HokiPoki
ReviewAudited by ClawScan on May 10, 2026.
Overview
HokiPoki is coherent for routing work to other AI models, but it can share broad project content, auto-apply remote patches, and run a listener using local AI accounts.
Install only if you trust the HokiPoki CLI and understand that it may send project files to remote AI providers and modify local code. Prefer narrow file selections, use --no-auto-apply, review diffs before applying changes, avoid secrets, and run provider/listener mode only with dedicated accounts or trusted workspaces.
Findings (5)
Artifact-based informational review of SKILL.md, metadata, install specs, static scan signals, and capability signals. ClawScan does not execute the skill or run runtime probes.
A global npm CLI can run with the user's local permissions and will handle the HokiPoki workflow outside this skill's scanned files.
The skill requires installing and authenticating a global external CLI, while no CLI code is included in the artifact set for review.
npm install -g @next-halo/hokipoki-cli hokipoki login
Verify the npm package and publisher before installing, consider using a sandbox or dedicated environment, and pin/review the CLI version where possible.
A remote model's output could change local source files before the user reviews the patch, especially if broad directories or the whole repo are included.
The documented default can apply patches produced by a remote AI/provider directly to local project files; the safer --no-auto-apply option exists but is not made the default workflow.
Patches auto-apply when the target directory is a git repo with committed files.
Use --no-auto-apply by default, require explicit user confirmation before applying patches, and review git diffs before committing or running modified code.
Project code or other private files could be shared with a remote provider or workspace participant if the agent uses broad request options.
The skill can send selected files, directories, or an entire repository to a remote model over the HokiPoki P2P workflow, but the artifacts do not clearly define provider identity, workspace access boundaries, or retention controls beyond high-level claims.
Send a task to a remote AI model... # Whole project (respects .gitignore) ... --all --json
Prefer explicit file lists, avoid sending secrets, verify the destination workspace/provider, and review HokiPoki's privacy and retention terms before using --dir or --all.
Incoming requests may consume or exercise the user's local AI subscriptions and authenticated tool access while the listener is running.
Provider/listener mode relies on local authenticated AI-tool accounts and token stores, and the skill metadata declares no primary credential or scoped permission contract.

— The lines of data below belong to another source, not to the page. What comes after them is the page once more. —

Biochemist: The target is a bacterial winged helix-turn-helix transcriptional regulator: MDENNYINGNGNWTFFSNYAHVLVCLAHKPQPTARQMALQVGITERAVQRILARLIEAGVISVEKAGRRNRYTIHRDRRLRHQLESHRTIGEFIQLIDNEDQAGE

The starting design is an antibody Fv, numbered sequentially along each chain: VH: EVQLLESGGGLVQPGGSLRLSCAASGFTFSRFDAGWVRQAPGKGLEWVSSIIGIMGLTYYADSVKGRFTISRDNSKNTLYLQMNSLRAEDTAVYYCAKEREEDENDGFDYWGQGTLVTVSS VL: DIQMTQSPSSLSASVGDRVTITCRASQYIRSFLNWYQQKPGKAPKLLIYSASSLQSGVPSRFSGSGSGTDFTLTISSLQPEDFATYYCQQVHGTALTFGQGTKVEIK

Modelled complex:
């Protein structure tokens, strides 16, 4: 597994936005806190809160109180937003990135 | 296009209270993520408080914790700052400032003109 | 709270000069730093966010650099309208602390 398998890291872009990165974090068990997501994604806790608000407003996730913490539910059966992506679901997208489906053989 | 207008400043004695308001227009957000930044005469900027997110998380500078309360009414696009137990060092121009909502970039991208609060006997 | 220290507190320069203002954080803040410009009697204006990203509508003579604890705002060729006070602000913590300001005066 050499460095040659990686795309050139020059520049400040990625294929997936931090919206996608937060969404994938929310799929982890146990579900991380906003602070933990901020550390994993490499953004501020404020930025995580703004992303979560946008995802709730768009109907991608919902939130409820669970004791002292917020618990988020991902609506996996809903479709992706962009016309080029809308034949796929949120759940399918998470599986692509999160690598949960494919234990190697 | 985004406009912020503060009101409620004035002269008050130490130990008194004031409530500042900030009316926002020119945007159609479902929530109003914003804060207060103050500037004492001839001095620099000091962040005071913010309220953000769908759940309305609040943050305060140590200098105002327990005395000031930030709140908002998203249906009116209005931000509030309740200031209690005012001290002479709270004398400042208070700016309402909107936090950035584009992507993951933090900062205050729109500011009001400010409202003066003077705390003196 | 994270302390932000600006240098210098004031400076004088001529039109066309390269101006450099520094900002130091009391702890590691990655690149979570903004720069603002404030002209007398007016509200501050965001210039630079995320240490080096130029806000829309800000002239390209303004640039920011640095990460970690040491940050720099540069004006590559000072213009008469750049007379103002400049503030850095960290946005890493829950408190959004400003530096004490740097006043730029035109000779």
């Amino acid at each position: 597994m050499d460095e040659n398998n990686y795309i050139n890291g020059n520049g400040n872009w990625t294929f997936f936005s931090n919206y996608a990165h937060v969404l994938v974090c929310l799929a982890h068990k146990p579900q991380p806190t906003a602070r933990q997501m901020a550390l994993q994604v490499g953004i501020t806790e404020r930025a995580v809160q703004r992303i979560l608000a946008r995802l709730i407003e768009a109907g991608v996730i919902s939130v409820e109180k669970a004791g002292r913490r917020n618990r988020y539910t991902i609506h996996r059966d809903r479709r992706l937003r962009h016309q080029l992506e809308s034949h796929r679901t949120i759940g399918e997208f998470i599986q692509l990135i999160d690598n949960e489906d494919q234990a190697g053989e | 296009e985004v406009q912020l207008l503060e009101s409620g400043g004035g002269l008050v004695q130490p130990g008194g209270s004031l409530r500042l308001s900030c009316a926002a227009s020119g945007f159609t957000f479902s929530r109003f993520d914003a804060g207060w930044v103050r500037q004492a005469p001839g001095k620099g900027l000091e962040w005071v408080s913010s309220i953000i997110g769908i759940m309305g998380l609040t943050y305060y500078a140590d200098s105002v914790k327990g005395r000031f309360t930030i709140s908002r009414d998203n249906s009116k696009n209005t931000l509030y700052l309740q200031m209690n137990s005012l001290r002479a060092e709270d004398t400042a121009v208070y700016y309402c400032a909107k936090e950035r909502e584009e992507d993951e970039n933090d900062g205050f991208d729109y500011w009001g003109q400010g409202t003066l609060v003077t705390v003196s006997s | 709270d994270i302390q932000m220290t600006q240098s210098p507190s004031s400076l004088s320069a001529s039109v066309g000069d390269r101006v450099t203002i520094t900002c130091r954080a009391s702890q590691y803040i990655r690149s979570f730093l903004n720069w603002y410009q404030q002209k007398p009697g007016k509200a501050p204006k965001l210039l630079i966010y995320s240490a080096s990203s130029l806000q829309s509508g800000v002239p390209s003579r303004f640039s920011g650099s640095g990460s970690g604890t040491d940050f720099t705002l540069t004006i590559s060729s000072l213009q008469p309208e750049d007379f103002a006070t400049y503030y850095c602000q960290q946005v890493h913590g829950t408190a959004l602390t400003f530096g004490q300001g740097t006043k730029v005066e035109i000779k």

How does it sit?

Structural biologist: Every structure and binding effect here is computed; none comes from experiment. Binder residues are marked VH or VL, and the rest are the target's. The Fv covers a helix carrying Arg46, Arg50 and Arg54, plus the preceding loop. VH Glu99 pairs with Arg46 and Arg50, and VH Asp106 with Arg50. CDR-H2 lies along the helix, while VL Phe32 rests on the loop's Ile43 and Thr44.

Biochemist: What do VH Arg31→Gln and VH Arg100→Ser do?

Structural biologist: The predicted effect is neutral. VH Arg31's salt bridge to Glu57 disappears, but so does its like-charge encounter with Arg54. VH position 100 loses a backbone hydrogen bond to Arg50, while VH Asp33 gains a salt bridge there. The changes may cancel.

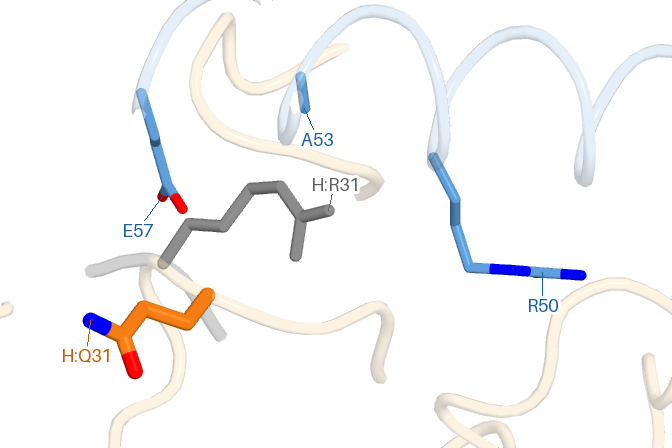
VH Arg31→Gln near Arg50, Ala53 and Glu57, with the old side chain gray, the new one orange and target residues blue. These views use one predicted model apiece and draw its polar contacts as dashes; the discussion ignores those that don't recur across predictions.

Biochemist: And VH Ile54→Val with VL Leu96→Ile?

Token Location ... Codex ... `~/.codex/auth.json` ... Gemini ... `~/.gemini/oauth_creds.json` Auto-refresh: `hokipoki listen` auto-triggers re-auth if a token is expired.
Use dedicated accounts or tokens where possible, monitor subscription usage, restrict who can send provider requests, and log out or stop the listener when not needed.
The machine may continue handling remote AI requests longer than the user intended, consuming local resources or subscriptions.
The listener is disclosed and purpose-aligned, but it creates an ongoing provider mode that can keep accepting incoming work while it runs.
# Start listening hokipoki listen --tools claude codex
Run listener mode only intentionally, stop it after use, and confirm any workspace/tool restrictions before advertising availability.